The restartPolicy: Always field on an initContainer is the signal Kubernetes 1.35 uses to treat it as a sidecar with the full lifecycle.

Generalised Dynamic Resource Allocation (DRA)

DRA has moved from experimental to available for non-GPU cases:

• FPGAs: declarative allocation of Intel or Xilinx FPGAs.
• NPUs: inference accelerators like the Apple Neural Engine or third-party equivalents.
• Custom accelerators: any hardware exposing a DRA driver can now integrate with the same declarative API as other resources.

Workloads needing specialised resources are now allocated with the same declarative API as other resources:

spec:
  resourceClaims:
  - name: fpga-claim
    resourceClaimTemplateName: fpga-template
  containers:
  - name: inference
    resources:
      claims:
      - name: fpga-claim

The existing device plugin ecosystem continues working, but DRA considerably simplifies developing new plugins for specialised hardware.

Scheduler improvements

The scheduler handles mixed workloads better with new “dynamic scoring”. In clusters with heterogeneous nodes (CPU-only nodes, GPU nodes, high-memory nodes), dynamic scoring distributes work more efficiently without requiring manual taints/tolerations for every workload combination.

Test results:

• 15-25% reduction in resource waste (unused CPU or memory on nodes where the workload doesn’t fit well) in mixed clusters.
• Less fragmentation: the scheduler packs workloads more densely when possible, freeing complete nodes for scale-down.

This improvement is transparent for most workloads — no manifest changes required.

Changes to check before migrating

Three items requiring review before updating production:

API changes in alpha features: some features in alpha in 1.33-1.34 have subtly changed API when promoted to beta in 1.35. Review release notes to detect if any alpha feature you used has changed schema.
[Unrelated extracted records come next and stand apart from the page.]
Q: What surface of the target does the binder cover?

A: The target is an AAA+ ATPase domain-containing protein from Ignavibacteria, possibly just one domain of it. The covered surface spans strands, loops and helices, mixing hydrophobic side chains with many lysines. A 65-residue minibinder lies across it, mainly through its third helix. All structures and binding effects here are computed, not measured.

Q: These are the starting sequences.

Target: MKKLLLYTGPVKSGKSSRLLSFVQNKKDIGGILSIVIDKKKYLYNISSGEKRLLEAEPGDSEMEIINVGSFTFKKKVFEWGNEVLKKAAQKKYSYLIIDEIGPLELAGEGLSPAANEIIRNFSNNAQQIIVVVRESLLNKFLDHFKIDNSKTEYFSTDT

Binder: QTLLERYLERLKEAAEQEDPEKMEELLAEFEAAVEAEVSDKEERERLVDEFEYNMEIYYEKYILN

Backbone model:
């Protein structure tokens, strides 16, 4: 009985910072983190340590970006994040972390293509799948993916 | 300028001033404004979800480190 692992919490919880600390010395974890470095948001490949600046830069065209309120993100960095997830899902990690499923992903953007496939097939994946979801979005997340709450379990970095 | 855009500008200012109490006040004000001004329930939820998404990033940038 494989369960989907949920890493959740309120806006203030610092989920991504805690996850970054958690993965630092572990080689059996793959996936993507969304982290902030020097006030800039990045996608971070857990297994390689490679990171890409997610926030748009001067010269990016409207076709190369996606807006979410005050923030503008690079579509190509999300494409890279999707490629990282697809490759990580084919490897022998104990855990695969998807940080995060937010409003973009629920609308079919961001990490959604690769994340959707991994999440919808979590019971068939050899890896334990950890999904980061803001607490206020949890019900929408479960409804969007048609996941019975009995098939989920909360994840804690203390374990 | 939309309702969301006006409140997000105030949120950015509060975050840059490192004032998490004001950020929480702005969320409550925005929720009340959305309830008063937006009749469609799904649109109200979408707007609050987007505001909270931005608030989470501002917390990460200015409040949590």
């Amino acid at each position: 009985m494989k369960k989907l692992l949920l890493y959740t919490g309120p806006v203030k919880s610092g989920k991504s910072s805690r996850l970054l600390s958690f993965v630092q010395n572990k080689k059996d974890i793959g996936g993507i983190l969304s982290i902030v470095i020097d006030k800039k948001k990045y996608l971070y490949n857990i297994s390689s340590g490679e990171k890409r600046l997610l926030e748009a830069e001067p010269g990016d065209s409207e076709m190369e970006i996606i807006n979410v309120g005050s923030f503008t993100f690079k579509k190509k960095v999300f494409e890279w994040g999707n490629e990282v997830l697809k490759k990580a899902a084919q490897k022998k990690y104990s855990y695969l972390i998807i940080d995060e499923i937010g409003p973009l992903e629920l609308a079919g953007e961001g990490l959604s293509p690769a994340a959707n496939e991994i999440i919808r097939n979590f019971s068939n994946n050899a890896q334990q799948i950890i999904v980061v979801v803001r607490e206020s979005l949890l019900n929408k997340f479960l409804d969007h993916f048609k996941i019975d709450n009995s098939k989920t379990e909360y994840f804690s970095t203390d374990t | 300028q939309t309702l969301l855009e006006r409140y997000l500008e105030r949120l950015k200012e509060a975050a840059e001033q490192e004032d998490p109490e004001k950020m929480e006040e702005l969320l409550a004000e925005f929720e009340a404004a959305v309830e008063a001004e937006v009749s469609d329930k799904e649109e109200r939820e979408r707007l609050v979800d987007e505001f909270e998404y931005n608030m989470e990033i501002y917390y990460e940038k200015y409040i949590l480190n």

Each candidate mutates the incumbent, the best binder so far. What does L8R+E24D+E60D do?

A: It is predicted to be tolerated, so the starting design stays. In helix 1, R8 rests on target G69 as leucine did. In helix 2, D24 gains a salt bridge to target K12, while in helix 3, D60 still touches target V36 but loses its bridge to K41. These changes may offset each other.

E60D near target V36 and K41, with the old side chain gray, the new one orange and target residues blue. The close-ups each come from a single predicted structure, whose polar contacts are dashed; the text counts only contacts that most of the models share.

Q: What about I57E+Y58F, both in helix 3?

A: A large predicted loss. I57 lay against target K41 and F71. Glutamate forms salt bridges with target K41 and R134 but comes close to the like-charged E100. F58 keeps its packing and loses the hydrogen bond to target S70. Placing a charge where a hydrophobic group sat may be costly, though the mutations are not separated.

Usually affects feature gates explicitly activated.

StatefulSet behaviour with volumes: some edge cases in how Kubernetes 1.35 handles PVC failure in StatefulSets change the failure event ordering. StatefulSets depending on specific rollback behaviour on volume failure should be explicitly tested.
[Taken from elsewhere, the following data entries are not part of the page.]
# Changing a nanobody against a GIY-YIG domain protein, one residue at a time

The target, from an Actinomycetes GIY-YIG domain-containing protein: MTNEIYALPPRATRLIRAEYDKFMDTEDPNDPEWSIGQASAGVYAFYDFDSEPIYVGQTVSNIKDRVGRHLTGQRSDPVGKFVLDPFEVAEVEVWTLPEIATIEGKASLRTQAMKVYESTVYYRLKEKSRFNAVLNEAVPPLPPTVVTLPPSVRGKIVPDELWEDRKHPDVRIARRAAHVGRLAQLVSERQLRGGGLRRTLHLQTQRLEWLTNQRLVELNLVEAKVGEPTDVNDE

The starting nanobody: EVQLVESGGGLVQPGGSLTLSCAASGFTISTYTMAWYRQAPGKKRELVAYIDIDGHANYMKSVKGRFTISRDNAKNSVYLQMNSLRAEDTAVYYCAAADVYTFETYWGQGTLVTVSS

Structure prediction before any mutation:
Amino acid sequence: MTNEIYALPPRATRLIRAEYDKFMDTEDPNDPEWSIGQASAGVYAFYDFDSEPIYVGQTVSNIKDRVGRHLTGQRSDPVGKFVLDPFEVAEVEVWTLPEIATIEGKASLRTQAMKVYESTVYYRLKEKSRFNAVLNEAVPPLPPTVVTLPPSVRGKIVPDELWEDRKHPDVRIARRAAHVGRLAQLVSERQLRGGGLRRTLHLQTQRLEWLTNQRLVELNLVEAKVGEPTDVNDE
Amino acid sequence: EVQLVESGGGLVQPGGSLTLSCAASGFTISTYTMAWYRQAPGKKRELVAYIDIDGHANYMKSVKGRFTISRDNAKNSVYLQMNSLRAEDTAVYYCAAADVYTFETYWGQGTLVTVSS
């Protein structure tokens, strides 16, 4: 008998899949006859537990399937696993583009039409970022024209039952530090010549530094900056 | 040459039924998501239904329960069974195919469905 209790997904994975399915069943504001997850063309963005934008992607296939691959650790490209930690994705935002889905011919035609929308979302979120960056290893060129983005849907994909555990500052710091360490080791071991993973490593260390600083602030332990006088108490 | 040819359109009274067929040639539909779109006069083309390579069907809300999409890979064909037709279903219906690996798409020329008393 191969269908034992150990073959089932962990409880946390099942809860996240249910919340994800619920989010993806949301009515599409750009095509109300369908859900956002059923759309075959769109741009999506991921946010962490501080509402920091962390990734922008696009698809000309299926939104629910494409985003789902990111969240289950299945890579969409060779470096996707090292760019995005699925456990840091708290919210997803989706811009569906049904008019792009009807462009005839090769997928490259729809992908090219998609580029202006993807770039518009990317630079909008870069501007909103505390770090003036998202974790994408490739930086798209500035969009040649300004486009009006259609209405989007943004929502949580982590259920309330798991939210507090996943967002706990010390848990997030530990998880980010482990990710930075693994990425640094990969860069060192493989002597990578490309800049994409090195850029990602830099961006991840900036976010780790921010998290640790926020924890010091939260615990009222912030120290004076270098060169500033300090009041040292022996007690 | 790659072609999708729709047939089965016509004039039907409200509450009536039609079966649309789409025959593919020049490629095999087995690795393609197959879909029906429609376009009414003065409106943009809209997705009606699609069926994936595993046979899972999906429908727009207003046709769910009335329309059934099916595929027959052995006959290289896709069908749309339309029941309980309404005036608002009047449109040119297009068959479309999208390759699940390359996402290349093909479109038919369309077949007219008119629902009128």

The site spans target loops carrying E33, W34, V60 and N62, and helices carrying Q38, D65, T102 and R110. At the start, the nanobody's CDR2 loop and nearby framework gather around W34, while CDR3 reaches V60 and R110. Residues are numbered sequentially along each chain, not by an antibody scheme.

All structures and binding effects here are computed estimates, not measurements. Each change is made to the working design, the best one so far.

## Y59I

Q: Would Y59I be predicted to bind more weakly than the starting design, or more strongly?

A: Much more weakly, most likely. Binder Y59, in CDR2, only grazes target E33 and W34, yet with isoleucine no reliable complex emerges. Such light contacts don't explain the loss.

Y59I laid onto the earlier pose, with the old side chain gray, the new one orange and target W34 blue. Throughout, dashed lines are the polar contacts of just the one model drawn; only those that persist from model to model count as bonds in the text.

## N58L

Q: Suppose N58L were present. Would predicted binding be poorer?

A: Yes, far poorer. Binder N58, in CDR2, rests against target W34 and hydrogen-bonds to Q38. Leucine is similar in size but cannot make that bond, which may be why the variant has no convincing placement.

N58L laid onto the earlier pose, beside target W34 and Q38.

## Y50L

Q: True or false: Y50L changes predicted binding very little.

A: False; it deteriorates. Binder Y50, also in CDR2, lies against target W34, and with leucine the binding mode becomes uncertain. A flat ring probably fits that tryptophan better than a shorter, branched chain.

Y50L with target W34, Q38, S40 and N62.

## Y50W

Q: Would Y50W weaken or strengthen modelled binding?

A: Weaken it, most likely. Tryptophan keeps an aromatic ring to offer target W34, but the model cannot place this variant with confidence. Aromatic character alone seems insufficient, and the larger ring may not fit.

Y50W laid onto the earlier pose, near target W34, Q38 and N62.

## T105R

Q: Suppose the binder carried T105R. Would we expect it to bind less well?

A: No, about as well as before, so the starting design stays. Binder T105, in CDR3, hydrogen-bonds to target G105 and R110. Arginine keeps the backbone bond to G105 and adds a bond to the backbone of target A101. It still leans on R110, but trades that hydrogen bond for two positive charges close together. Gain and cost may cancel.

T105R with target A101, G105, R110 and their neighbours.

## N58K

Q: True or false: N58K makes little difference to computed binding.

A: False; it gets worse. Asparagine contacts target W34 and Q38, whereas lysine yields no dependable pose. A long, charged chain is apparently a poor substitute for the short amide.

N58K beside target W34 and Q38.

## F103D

Renamed scheduler metrics: the scheduler has renamed several internal metrics to align with the new scoring system. Grafana dashboards using scheduler metrics must be reviewed:

• scheduler_queue_incoming_pods_total → unchanged
• scheduler_scheduling_duration_seconds → reviewed with new result labels
• Scoring plugin metrics: prefix changed from scheduler_plugin_ to scheduler_score_plugin_

Recommended migration strategy

The strategy that worked in staging:

1. Canary in staging for two weeks: run real production workloads on the 1.35 cluster. Validate critical sidecars, review scheduler dashboards, confirm StatefulSets behave correctly.
2. Migrate one production node: update one nodepool node, cordon the rest, observe for a week. If the scheduler assigns workloads to the 1.35 node without incidents, proceed.
3. Scale gradually: update the rest of the nodepool in 20-25% batches, with 24 hours of observation between batches.
4. Don’t migrate the whole fleet at once: scheduler changes can surprise in specific workloads with complex affinities or anti-affinities.
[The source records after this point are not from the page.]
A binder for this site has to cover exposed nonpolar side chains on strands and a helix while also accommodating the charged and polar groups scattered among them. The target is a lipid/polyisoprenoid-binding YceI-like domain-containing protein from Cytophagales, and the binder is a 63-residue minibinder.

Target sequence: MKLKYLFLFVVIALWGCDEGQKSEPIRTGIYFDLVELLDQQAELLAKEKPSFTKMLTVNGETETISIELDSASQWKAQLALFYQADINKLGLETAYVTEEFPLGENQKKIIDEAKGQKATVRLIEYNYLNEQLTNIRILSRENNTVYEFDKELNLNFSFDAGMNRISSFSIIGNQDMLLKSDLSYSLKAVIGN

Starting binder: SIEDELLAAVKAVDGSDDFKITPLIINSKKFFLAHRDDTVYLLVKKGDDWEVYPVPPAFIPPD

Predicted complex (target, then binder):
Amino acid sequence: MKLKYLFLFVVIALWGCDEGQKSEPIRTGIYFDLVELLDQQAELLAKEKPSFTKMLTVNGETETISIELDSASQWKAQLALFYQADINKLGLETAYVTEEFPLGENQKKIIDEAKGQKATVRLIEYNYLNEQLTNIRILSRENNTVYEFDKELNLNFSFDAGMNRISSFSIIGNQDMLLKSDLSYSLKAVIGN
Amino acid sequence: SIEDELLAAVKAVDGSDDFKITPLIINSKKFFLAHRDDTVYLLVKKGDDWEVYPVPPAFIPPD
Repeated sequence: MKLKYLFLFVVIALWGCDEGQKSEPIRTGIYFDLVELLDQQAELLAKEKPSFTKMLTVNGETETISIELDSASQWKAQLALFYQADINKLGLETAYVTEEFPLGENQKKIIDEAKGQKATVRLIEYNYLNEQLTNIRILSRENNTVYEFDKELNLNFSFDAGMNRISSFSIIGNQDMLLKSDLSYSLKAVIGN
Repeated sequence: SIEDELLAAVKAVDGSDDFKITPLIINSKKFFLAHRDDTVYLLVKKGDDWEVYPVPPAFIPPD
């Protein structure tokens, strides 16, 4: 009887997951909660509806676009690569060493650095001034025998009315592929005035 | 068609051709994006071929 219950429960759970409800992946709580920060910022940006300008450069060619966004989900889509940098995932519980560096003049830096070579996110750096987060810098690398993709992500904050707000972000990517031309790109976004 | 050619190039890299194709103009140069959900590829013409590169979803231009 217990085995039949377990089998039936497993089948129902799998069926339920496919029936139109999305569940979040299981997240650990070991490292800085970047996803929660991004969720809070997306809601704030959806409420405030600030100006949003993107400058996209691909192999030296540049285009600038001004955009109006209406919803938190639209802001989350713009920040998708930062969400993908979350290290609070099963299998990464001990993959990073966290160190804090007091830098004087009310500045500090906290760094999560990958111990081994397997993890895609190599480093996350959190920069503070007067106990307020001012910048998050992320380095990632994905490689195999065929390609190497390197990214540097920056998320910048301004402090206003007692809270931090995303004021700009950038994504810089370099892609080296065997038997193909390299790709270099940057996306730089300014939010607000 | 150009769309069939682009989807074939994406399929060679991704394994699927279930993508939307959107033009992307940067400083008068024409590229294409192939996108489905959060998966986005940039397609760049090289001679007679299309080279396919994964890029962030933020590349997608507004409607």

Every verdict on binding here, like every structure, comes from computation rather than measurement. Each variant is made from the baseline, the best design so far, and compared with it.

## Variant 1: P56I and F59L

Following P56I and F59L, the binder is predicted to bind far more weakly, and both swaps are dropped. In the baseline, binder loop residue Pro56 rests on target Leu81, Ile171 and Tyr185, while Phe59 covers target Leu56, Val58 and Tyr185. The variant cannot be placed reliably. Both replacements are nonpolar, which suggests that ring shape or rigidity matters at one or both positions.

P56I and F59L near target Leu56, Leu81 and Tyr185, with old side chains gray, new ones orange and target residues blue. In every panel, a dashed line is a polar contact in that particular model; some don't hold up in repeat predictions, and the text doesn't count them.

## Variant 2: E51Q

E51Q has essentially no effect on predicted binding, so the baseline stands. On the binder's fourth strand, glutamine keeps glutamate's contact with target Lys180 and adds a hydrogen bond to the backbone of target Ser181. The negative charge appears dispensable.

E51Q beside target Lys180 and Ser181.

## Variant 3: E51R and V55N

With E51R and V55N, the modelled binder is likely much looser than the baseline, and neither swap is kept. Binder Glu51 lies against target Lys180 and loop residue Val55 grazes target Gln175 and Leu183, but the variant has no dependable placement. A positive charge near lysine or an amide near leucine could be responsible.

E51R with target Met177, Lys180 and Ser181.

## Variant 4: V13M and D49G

For clusters on 1.30 or earlier

For those still on 1.30 (or earlier versions no longer receiving active patch support), the strategy isn’t a direct jump to 1.35 but gradual jumps: 1.30 → 1.31 → 1.32 → 1.33 → 1.35. Each version jump has its own breaking changes and accumulated risk of a direct jump is high.

Conclusion

Kubernetes 1.35 is a consolidation release: doesn’t break big things but gathers improvements that together justify upgrading. For clusters already on 1.33 or 1.34, the upgrade is incremental with clear value — especially for clusters with service mesh (sidecars GA) or specialised hardware (generalised DRA). For anyone still on 1.30 or earlier, plan gradual jumps rather than a direct leap.